Introduction: Anal dilations (AD) following posterior sagittal anorectoplasty (PSARP) can have a psychological impact on patients and caregivers. We present our long-term results after changing the postoperative AD protocol to improve patient selection and avoid unnecessary ADs.

Material and methods: A retrospective study of patients undergoing PSARP in our institution from 2018 to 2023 was carried out. Demographic variables, ARM types, intraoperative Hegar (IH) and postoperative Hegar (PH) size after 3 weeks, need for dilations, and follow-up were reviewed. Protocol change includes outpatient measurement on postoperative week 3. If the caliber is lower than IH or than the normal caliber based on patient age, ADs are indicated.

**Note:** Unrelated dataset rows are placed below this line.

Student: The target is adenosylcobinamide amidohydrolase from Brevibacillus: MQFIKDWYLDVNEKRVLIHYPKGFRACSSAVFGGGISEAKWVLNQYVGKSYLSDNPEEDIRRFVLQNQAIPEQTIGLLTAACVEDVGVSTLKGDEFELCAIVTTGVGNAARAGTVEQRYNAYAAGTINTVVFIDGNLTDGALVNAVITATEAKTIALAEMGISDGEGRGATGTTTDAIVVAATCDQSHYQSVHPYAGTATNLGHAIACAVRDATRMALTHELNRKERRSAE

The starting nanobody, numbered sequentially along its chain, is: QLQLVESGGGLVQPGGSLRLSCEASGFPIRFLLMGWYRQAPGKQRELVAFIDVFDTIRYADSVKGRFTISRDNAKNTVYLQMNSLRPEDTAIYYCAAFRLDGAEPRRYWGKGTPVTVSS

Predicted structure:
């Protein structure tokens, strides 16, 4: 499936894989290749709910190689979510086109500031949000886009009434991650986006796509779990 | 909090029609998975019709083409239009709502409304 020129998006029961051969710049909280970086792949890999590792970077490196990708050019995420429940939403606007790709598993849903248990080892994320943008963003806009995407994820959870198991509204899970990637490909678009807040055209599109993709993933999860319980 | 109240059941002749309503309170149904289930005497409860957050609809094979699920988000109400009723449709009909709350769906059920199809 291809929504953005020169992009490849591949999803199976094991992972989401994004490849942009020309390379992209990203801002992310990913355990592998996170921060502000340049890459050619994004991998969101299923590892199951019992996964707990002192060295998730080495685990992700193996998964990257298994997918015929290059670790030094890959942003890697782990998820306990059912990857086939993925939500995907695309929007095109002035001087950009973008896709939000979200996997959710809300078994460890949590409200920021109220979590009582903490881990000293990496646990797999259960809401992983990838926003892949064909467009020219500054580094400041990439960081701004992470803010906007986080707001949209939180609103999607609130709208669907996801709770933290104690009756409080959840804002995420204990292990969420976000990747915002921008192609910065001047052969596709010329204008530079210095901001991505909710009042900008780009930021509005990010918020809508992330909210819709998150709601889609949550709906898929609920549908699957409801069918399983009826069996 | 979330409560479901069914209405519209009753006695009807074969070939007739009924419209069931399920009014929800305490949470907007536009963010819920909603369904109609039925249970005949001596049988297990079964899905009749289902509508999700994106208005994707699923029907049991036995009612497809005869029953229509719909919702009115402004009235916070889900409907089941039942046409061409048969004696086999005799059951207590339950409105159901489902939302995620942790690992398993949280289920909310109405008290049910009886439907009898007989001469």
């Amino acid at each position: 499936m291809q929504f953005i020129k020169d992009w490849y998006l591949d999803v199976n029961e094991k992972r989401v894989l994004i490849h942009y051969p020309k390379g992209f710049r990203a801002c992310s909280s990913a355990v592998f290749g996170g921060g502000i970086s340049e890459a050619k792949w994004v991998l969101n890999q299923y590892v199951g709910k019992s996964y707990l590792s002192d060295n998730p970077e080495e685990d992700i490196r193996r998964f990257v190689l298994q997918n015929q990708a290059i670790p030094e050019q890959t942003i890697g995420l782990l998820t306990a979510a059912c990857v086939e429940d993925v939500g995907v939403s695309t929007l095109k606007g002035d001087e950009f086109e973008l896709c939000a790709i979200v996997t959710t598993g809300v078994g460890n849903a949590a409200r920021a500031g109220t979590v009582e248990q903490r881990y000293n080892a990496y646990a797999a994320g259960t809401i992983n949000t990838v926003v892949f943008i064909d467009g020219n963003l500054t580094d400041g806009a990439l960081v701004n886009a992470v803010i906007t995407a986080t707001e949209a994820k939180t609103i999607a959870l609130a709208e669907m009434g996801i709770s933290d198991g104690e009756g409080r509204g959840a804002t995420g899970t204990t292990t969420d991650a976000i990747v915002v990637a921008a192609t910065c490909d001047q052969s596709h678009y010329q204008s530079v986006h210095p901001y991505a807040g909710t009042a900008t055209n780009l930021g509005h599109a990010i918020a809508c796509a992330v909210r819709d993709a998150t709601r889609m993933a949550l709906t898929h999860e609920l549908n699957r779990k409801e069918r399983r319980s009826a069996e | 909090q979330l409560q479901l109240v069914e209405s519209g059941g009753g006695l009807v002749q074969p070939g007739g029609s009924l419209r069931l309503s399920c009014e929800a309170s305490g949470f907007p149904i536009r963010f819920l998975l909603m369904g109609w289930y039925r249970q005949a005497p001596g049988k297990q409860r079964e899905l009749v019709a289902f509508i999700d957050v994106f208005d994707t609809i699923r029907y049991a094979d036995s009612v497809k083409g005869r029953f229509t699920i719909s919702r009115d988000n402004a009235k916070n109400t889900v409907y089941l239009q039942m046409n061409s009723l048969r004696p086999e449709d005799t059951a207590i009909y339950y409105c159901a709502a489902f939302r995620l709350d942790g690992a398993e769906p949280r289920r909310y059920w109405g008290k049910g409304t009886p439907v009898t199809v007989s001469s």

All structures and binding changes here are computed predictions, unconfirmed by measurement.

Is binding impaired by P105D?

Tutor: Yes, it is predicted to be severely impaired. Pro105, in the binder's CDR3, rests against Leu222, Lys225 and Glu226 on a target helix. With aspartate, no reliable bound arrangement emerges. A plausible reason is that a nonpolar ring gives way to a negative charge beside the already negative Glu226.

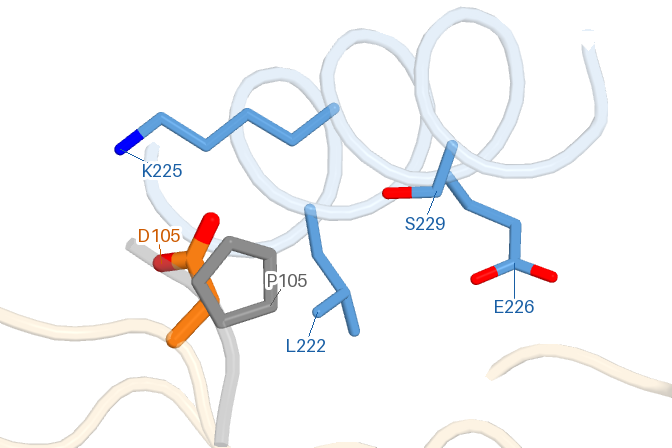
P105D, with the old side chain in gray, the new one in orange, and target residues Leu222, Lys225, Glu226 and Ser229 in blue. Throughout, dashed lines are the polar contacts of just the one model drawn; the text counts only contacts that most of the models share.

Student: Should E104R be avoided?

Results: 36 patients (24 males) aged 8.2 ± 5.8 months at PSARP were included. The most frequent types of anorectal malformation (ARM) were rectoperineal (10), rectovestibular (10), and rectobulbar (10). IH size was 12 ± 1.2 mm. 3 weeks later, the caliber decreased in 29 patients (80.6%), with ADs being initiated in all of them. In 6 patients (16.7%), there were no differences in terms of size, which means ADs were not indicated. After a 40-month (range: 16-49) follow-up period, 6 (16%) patients had mucosal prolapse, with only 2 (5%) requiring surgical repair. None of the patients developed neoanal stricture.

Conclusions: The need for ADs following PSARP can be established based on outpatient neoanal measurement, by comparing neoanal size with IH size. Most patients require dilations, but there is a small group where the latter can be avoided without increasing the risk of stricture.